(Input)
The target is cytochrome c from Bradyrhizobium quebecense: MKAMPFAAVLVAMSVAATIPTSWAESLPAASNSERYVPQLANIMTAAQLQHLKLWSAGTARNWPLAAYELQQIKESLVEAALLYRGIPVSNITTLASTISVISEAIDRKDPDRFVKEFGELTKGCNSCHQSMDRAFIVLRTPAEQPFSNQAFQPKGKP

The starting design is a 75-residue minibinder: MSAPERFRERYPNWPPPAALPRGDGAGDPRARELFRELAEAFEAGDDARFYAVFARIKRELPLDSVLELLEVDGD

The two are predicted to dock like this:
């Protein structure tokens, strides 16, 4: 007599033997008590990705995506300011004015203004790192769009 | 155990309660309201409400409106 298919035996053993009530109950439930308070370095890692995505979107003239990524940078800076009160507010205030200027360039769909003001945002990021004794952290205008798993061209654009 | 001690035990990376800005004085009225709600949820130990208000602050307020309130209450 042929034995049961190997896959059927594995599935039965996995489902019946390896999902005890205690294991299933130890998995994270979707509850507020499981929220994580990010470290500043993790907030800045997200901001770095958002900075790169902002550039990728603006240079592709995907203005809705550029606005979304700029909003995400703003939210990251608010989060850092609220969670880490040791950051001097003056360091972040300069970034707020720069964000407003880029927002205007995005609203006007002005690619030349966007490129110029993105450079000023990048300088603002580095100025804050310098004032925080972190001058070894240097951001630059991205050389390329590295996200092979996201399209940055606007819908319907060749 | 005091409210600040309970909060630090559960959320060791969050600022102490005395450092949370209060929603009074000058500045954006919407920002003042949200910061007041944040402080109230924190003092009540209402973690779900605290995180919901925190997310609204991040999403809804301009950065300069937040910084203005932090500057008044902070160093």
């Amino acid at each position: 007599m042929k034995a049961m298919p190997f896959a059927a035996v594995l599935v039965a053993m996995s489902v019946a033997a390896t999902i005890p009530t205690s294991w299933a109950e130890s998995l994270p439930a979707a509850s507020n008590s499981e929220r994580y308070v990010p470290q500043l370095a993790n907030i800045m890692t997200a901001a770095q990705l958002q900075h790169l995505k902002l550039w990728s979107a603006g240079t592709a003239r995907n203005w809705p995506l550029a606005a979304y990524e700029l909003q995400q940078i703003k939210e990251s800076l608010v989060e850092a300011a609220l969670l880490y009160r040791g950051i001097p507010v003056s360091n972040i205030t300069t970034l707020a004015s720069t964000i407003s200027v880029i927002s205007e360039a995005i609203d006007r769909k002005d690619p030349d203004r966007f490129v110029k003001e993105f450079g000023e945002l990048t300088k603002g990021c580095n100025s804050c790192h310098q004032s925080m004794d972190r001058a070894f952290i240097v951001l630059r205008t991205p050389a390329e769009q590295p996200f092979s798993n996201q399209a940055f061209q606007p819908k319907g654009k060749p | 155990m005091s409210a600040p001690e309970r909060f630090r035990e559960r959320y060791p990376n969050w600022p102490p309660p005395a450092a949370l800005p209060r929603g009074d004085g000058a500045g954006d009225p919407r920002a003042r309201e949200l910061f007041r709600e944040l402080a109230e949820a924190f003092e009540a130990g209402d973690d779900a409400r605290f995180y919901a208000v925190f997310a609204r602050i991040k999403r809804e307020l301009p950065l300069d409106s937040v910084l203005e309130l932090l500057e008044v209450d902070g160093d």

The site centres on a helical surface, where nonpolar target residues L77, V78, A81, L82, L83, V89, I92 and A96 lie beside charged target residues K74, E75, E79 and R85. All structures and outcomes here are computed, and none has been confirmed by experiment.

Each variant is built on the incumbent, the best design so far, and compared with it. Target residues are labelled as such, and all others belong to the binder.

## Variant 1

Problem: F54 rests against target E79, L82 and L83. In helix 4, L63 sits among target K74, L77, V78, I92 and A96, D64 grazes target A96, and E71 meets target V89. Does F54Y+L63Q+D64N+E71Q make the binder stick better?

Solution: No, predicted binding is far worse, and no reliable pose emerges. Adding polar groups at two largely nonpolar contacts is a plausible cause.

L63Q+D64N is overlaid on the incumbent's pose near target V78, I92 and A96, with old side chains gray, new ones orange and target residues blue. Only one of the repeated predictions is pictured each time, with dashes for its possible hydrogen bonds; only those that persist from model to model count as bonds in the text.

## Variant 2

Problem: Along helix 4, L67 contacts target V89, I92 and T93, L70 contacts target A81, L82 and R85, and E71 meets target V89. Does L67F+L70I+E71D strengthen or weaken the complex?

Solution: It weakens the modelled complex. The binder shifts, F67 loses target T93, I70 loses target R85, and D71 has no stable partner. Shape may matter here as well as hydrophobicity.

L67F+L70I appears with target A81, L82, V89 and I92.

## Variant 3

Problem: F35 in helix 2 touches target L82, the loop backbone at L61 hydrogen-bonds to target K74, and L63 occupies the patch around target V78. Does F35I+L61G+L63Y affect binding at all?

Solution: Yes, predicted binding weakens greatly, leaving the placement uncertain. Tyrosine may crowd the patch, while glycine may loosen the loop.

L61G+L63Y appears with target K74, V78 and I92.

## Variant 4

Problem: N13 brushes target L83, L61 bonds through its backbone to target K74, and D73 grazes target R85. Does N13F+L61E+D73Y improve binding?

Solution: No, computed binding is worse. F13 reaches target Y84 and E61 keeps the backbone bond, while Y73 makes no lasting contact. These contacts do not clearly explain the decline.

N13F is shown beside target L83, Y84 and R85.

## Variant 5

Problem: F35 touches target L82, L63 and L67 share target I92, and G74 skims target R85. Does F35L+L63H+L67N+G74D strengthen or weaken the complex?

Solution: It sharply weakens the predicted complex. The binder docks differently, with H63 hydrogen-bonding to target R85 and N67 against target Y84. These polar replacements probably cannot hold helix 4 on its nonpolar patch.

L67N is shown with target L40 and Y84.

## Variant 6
(End Input)
(Input)
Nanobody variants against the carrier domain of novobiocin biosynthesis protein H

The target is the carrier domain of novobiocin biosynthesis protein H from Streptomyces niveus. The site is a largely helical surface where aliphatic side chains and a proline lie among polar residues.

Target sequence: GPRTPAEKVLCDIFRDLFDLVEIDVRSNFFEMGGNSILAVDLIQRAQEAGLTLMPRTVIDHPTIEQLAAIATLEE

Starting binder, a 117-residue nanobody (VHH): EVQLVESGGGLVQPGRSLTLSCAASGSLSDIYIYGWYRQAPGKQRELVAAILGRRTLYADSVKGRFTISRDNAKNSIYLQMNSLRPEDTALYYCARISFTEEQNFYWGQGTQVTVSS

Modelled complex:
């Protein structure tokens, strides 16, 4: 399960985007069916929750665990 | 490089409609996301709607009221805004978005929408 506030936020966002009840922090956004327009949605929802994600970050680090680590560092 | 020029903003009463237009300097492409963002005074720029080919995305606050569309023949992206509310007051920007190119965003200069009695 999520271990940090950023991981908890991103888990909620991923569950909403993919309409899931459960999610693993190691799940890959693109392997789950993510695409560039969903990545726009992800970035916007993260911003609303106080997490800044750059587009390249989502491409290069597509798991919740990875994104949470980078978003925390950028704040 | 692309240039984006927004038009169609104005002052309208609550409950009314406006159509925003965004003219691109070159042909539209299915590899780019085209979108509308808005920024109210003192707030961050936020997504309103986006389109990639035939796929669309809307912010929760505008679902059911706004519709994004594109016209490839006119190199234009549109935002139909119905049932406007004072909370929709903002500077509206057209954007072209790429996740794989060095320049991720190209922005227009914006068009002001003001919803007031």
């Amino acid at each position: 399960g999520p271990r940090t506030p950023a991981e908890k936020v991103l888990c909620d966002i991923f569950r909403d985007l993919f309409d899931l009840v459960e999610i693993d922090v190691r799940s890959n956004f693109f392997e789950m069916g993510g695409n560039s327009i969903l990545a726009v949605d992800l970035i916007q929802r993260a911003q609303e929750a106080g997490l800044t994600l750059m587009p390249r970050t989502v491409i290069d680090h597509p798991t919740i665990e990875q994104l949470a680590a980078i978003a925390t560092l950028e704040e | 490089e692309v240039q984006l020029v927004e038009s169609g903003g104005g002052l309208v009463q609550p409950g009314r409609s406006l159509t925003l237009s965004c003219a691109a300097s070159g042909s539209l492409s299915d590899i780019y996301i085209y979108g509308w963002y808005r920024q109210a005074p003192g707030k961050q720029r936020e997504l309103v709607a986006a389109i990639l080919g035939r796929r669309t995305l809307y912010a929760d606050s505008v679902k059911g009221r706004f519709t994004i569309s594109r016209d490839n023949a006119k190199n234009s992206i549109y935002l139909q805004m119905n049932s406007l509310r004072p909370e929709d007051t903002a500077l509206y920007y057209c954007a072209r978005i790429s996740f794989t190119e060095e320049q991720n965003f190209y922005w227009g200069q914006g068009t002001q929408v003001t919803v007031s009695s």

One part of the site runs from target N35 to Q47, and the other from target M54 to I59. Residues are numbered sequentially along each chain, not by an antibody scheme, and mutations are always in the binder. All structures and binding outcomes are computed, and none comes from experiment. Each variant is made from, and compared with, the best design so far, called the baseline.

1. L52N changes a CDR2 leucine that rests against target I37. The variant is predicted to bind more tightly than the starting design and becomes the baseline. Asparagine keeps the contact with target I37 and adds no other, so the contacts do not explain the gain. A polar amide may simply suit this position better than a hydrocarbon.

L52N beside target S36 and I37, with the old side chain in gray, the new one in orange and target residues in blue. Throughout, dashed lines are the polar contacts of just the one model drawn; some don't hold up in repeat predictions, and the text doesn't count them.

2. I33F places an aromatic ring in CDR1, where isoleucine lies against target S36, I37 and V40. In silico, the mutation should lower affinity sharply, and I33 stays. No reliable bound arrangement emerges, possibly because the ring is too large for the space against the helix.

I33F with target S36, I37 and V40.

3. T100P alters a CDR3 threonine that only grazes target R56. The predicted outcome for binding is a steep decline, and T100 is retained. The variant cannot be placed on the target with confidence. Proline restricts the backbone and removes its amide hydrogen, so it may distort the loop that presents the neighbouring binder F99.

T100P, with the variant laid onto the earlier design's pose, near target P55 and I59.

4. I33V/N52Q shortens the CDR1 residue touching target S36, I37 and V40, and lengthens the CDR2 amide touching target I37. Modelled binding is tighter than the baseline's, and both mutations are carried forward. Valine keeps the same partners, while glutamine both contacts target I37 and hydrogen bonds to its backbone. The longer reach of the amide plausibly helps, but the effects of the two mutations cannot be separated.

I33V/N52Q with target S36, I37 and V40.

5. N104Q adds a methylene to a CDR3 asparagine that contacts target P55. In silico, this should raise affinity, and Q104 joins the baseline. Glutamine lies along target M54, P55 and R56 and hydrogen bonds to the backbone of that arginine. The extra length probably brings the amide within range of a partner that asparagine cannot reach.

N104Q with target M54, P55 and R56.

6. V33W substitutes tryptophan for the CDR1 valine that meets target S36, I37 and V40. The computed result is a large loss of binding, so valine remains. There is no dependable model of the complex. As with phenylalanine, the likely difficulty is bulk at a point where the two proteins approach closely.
(End Input)
What to work on: Where a line above contains the string "only", copy that line.

Task output:
L63Q+D64N is overlaid on the incumbent's pose near target V78, I92 and A96, with old side chains gray, new ones orange and target residues blue. Only one of the repeated predictions is pictured each time, with dashes for its possible hydrogen bonds; only those that persist from model to model count as bonds in the text.
3. T100P alters a CDR3 threonine that only grazes target R56. The predicted outcome for binding is a steep decline, and T100 is retained. The variant cannot be placed on the target with confidence. Proline restricts the backbone and removes its amide hydrogen, so it may distort the loop that presents the neighbouring binder F99.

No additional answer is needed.